Wall Street Journal: U.S. Navy Plans to Extend Its Reach in the Arctic

Region is taking on expanded strategic importance, as climate change opens up navigable sea lanes

The U.S. Navy and Marine Corps are deepening their commitments to Arctic security and to operations in Alaska, top Pentagon officials told Congress on Wednesday.

Navy Secretary Richard Spencer said the service would undertake extensive Arctic operations this summer and fall, while the Marine Corps commandant said that Marines are committed to training in Alaska to an extent not seen in decades.

The actions are part of a broader U.S. commitment to step up its presence in a region taking on expanded strategic importance, as climate change opens up navigable sea lanes.

Mr. Spencer said he would like to send Navy vessels through the Northwest Passage, a northern sea route that skirts the U.S. coast and winds through waters in and around the Canadian coast. The route reaches a low-ice point in the early fall and becomes more navigable.

“You will begin to see us with regular operations in the Arctic,” Mr. Spencer told a Senate committee.

Earlier this year, Mr. Spencer announced plans to conduct freedom of navigation operations, or FONOPs, in the Arctic. Mr. Spencer also previously announced a renewed presence of Navy forces in once-shuttered bases in the Aleutian Islands.

“If the possibility exists to go all the way around the Northwest Passage, I’d actually give that a shot. It’s freedom of navigation,” he told reporters after the hearing Wednesday. “If we can do it, we’ll do it.”

The U.S. and allied militaries often conduct freedom of navigation operations around the world. Such exercises assert the rights of ships from the U.S. and elsewhere to operate freely in waterways where territorial disputes have raised tensions and where a continual U.S. presence can discourage or counter excessive claims. Operations in the South China Sea have focused on Chinese maritime claims around islands and outposts across the region.

“We’re going to have an exercise this summer in Adak,” Mr. Spencer said, referring to an Aleutian Island base. “We’re doing a sea-to-shore refueling exercise near the mainland. Alaska remains a tremendous asset.”

As the Arctic opens up to greater navigation, major powers are vying for supremacy over areas previously locked under ice.

Fishing, oil exploration, research and even vacationing on cruise liners have gained new potential in a region that in many ways remains ungoverned.

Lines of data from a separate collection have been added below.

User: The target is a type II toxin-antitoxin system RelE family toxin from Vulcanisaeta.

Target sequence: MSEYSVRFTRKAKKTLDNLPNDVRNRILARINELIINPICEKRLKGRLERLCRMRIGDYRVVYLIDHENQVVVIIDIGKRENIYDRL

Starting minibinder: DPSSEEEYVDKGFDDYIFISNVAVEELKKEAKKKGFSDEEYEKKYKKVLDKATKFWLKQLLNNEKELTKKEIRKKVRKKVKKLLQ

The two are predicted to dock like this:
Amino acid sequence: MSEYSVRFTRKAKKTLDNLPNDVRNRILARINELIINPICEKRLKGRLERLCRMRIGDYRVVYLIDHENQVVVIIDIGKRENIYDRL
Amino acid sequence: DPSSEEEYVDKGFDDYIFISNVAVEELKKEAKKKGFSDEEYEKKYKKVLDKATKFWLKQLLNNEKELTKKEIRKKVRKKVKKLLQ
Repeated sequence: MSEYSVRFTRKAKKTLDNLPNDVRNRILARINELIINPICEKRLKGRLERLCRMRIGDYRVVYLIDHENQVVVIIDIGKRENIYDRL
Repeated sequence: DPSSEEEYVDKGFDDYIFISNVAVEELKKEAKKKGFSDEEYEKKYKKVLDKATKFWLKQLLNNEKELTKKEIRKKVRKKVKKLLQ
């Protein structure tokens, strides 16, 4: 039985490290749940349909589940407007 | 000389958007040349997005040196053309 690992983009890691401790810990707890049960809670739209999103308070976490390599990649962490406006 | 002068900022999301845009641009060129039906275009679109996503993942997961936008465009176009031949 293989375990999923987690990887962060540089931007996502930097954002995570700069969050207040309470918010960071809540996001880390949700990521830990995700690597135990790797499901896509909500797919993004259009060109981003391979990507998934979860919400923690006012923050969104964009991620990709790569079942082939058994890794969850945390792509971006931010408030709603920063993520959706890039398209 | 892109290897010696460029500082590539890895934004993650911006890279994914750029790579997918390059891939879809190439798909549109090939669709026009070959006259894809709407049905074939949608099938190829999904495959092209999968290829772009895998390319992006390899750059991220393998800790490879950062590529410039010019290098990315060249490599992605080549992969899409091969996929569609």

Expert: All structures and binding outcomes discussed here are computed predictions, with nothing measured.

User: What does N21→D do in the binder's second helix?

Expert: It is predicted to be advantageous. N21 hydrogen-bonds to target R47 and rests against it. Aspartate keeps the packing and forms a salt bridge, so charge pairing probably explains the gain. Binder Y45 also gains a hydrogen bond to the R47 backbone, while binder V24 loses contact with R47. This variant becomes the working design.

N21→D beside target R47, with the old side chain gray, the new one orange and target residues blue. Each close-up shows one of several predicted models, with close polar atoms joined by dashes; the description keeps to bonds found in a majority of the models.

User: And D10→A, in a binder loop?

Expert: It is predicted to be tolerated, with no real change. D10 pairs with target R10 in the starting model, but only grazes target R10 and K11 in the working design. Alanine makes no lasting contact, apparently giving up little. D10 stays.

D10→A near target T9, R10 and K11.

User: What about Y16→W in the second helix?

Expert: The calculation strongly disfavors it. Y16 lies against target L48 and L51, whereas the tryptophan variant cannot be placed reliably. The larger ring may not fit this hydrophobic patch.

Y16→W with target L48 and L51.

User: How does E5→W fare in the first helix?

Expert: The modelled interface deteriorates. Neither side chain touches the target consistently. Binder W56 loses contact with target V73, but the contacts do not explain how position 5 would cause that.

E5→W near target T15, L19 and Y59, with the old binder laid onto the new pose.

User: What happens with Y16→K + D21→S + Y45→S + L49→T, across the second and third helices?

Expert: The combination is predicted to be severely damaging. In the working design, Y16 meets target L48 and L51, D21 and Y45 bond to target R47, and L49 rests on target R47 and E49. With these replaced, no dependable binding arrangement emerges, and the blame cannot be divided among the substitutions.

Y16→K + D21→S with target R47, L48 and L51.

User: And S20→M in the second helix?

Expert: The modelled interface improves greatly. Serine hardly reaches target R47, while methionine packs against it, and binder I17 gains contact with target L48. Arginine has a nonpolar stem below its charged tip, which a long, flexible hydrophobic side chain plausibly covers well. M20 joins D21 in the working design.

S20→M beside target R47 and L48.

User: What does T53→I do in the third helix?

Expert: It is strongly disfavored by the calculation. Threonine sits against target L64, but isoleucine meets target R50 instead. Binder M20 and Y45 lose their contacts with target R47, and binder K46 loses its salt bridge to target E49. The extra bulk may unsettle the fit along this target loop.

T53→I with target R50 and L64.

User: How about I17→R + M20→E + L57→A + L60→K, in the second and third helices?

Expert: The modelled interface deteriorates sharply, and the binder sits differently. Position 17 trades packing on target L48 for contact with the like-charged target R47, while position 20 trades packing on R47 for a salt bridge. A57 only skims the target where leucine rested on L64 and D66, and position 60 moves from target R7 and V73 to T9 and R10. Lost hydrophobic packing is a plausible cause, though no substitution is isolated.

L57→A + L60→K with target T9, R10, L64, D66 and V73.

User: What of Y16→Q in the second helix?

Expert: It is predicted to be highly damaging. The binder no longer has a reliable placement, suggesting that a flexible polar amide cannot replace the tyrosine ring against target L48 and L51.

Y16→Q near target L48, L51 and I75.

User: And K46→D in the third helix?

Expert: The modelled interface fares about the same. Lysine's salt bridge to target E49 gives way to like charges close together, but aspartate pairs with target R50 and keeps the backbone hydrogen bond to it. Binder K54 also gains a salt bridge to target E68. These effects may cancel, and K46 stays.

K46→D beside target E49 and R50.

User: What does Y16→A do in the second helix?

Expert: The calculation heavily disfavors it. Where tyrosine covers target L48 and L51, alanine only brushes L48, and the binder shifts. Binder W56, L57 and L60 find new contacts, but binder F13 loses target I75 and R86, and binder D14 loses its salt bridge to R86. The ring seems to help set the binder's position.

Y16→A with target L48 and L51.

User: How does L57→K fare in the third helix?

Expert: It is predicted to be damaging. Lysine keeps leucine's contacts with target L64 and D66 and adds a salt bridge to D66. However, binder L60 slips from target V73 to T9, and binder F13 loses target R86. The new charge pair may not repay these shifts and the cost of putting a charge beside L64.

The U.S. now vies with Russia, Canada and other Arctic countries for influence. China has also declared itself a “near-Arctic power.”

“We’ve had more Marines in Alaska in the past three to four years than we’ve had in the distant past,” said Gen. Robert Neller, the Marine Corps commandant, who said Alaska presents extensive training opportunities. Gen. Neller has also pushed during his tenure to send Marines to Norway to learn from Norwegian forces how to operate in extreme cold-weather environments and remind Russian forces that Marines can operate in the Arctic.

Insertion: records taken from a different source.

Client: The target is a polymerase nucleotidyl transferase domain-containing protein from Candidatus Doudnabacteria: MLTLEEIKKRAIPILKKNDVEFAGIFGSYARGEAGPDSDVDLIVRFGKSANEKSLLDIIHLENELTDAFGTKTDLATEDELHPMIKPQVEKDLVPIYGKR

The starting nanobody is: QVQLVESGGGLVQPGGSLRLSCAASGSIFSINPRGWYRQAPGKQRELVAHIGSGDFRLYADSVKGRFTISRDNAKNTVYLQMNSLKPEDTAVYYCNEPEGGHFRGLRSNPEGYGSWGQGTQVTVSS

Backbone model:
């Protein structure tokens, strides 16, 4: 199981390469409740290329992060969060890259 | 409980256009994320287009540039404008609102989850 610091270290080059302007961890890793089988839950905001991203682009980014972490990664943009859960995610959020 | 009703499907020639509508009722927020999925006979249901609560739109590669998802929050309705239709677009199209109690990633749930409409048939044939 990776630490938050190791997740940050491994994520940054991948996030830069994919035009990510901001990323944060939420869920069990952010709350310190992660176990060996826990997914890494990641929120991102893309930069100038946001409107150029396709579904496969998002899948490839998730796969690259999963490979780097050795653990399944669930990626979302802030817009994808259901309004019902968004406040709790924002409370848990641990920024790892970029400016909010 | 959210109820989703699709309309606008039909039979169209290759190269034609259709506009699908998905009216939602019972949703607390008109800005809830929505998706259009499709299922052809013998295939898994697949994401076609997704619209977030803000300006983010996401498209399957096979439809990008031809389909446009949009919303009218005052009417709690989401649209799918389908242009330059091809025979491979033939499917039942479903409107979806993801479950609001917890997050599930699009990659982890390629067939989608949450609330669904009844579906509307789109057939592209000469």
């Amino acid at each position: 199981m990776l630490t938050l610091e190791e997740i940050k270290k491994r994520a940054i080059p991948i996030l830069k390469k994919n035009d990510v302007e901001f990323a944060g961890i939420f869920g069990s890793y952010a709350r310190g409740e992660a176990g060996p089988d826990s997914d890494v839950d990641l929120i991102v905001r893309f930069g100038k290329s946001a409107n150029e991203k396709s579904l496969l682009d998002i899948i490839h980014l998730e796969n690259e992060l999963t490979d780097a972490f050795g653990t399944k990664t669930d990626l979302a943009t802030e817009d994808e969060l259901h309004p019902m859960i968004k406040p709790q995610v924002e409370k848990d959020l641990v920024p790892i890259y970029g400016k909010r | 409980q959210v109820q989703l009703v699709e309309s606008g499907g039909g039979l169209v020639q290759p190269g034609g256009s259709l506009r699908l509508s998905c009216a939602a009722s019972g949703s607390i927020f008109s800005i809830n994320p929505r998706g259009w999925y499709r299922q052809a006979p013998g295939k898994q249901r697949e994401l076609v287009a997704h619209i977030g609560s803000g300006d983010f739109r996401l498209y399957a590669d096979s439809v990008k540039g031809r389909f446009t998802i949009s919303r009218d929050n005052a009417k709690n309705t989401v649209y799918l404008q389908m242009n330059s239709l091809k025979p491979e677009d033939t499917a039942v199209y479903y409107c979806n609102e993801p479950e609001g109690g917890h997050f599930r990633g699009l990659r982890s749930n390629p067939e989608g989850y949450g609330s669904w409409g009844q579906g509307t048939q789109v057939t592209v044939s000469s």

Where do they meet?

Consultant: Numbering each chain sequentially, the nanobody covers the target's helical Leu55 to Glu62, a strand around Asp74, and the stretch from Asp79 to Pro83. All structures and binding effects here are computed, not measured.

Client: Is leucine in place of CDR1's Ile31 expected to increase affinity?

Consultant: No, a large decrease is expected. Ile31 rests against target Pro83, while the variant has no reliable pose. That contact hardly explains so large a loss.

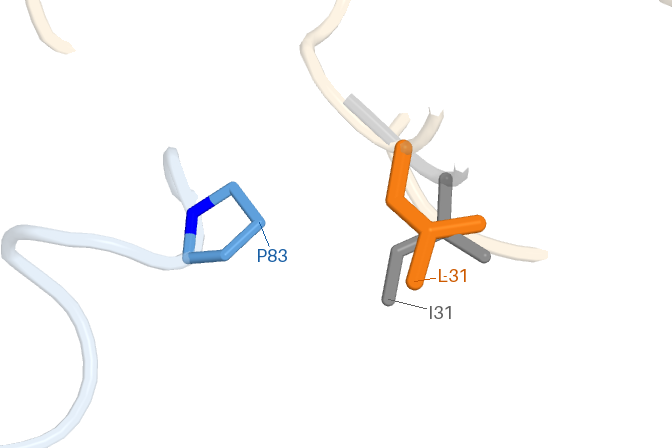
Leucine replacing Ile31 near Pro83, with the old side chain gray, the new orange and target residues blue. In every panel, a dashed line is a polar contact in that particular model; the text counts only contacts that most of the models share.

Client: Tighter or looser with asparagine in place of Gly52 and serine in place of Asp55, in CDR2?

The Navy isn’t the only U.S. force operating in the far north. It has no icebreakers and no ice-hardened ships in its inventory. The U.S. Coast Guard, which also operates in the far north, has struggled for years to get funding for a new fleet of icebreakers to replace its tiny and aging fleet. The Defense Department recently announced a contract to build a new, heavy icebreaker and the likelihood is that more will follow, part of a goal to have six icebreakers on the seas.